For players, they were concerned about everything from a bigger slice of MLB revenue to reforms of the free-agency system to increased pay for younger players. But after more than two months of a lockout, the two sides couldn't compromise, and MLB’s Opening Day of March 31 is already a distant memory.

...but the owners have less to lose than the players, at least in the short term

While it's easy to paint the fight as "millionaires vs. billionaires," it isn't necessarily that simple. The average MLB career lasts only a little over two and a half years. And that's something owners are counting on.

Victor Matheson, a sports economist at the College of the Holy Cross, told GBH News that the owners have a lot more time to play with than players.

"A six-year career is pretty long for a Major League Baseball player, and if you lose a year of that, that's a huge chunk of your entire lifetime earnings," he said. "So [the owners are] basically banking on the fact that they have deeper pockets, they can sit this out longer and the clock isn't ticking on them as much as it is the players.

"That being said, the owners really start losing money pretty quick here," he continued. "And they start losing money — especially if you were to lose a World Series, for example, you know an entire year. That's a lot of revenue loss, that's $10 billion. And even among a group of 30 billionaires, a billion here and a billion there starts to add up."

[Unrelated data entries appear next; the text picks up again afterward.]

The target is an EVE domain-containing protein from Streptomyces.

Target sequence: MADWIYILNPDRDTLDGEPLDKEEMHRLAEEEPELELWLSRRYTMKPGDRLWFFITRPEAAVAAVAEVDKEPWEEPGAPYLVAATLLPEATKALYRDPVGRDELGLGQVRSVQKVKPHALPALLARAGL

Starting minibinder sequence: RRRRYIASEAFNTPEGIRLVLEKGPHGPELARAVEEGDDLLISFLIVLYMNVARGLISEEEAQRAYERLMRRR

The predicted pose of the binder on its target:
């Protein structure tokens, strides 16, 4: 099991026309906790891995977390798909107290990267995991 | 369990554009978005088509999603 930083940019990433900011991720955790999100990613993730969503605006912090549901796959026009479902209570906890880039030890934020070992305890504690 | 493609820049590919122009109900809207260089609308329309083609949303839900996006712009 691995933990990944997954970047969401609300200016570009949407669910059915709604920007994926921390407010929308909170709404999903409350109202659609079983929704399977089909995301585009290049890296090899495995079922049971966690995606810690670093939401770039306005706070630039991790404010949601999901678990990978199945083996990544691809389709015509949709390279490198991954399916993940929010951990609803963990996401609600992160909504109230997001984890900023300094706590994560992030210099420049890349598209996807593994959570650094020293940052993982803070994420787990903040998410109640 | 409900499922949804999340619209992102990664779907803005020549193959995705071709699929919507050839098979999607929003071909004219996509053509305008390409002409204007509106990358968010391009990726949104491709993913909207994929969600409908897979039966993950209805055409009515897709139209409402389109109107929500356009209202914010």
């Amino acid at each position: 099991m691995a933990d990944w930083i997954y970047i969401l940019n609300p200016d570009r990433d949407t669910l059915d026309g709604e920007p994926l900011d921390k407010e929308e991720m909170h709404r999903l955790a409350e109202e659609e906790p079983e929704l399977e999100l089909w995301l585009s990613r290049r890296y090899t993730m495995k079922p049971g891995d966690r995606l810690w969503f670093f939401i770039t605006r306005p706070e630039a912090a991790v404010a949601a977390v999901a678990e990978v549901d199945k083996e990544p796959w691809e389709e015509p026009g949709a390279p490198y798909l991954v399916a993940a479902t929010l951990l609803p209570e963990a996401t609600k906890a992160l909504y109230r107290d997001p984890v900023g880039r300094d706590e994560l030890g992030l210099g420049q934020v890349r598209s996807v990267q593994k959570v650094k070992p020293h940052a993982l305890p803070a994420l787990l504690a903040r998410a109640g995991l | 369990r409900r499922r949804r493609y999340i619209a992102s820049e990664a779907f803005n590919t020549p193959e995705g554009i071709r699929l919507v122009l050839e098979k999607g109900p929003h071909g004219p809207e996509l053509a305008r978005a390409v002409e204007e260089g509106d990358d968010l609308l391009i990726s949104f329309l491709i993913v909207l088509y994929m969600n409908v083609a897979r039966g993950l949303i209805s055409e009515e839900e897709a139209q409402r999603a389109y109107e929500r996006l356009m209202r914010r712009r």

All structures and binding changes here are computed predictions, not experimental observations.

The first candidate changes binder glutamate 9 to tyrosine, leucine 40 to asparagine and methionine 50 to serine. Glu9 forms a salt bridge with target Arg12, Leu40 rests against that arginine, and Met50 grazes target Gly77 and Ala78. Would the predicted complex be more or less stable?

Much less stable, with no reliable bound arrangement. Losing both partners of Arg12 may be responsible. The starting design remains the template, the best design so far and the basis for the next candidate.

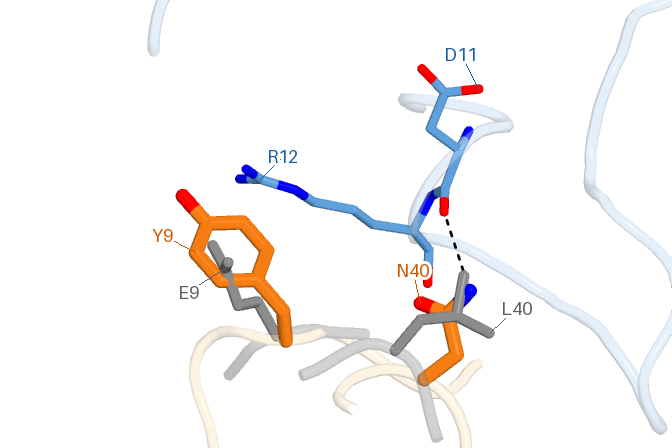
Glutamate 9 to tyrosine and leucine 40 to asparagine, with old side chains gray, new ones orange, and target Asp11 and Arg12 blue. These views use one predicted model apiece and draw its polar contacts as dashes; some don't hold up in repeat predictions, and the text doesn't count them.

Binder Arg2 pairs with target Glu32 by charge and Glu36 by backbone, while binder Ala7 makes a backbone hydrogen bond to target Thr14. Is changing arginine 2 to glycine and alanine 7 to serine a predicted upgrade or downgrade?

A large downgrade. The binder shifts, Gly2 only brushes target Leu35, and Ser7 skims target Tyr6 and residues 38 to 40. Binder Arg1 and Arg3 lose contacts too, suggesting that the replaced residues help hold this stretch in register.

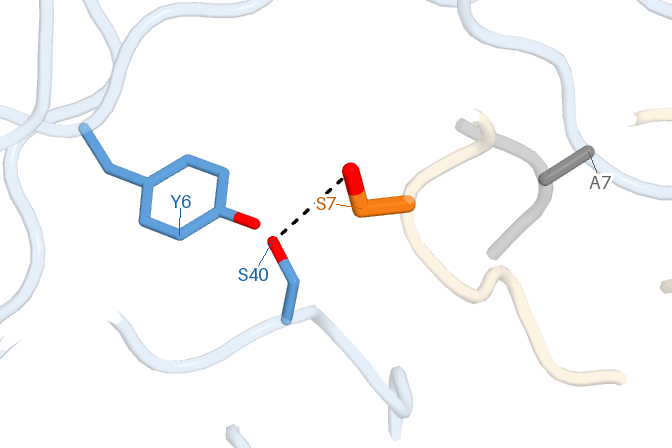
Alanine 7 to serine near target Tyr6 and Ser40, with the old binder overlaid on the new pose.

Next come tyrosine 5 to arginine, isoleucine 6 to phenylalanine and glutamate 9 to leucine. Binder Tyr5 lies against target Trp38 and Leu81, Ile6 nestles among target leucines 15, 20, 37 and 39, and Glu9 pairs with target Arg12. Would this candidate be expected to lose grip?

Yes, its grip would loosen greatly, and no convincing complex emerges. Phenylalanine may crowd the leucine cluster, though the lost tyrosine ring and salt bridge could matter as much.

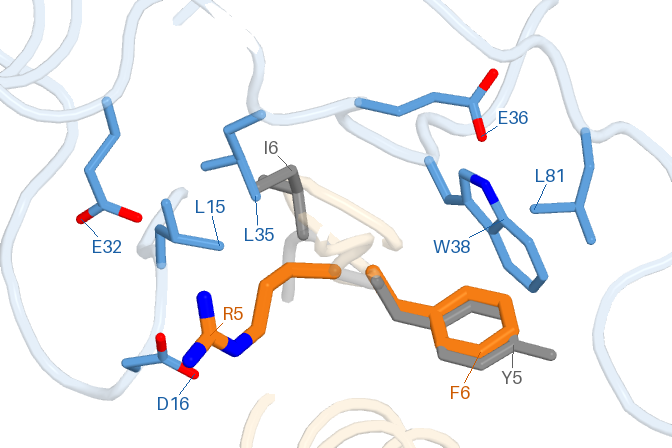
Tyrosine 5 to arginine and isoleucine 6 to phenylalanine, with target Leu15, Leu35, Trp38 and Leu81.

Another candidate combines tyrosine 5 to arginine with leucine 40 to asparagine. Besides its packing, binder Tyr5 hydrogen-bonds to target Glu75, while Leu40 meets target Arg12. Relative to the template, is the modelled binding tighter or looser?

The Red Sox's first two home series are wiped off the books

The cancellation of the first two regular season series of the MLB season means the Red Sox's Home Opener against the Tampa Bay Rays on the 31st is off the books — plus their follow-up series against the Baltimore Orioles, which also would have been at Fenway Park.

As of right now, the earliest game on Boston's calendar is an April 7 matchup on the road against the New York Yankees and their earliest home game would be April 15 against the Minnesota Twins. But at the rate negotiations have gone, it's anyone's guess if that schedule will stick.

What happens next?

MLB commissioner Rob Manfred said in a statement to reporters Tuesday that owners "want to bargain and we want an agreement with the Players Association as quickly as possible." He said the earliest an agreement can come now is Thursday.

But the statement from the players' union following Tuesday's announcement makes it clear there's still a large divide between the two sides.

"What Rob Manfred characterized as a 'defensive lockout' is, in fact, the culmination of a decades-long attempt by owners to break our player fraternity," the statement said. "As in the past, this effort will fail. We are united and committed to negotiating a fair deal that will improve the sport for players, fans and everyone who loves our game."

What's at stake?

A whole lot. MLB has already been through two straight seasons where COVID-19 bit into revenues as fans faced exclusion or restrictions from ballparks around the country. And now, with the potential for a lengthy lockout, it could be the sport's third straight year with a major disruption.

For baseball, the very hearts of the fans may be at stake.

"The really big gamble that the owners are playing here is that we can miss, essentially, an entire season in 2020 thanks to COVID...we can have a pretty disrupted season in 2021 and then miss a bunch of games in 2022 and have people actually keep caring about the sport," Matheson said. "I don't think baseball's worried about fans being angry at Major League Baseball, I think what they should worried about is just fans just becoming disinterested in Major League Baseball."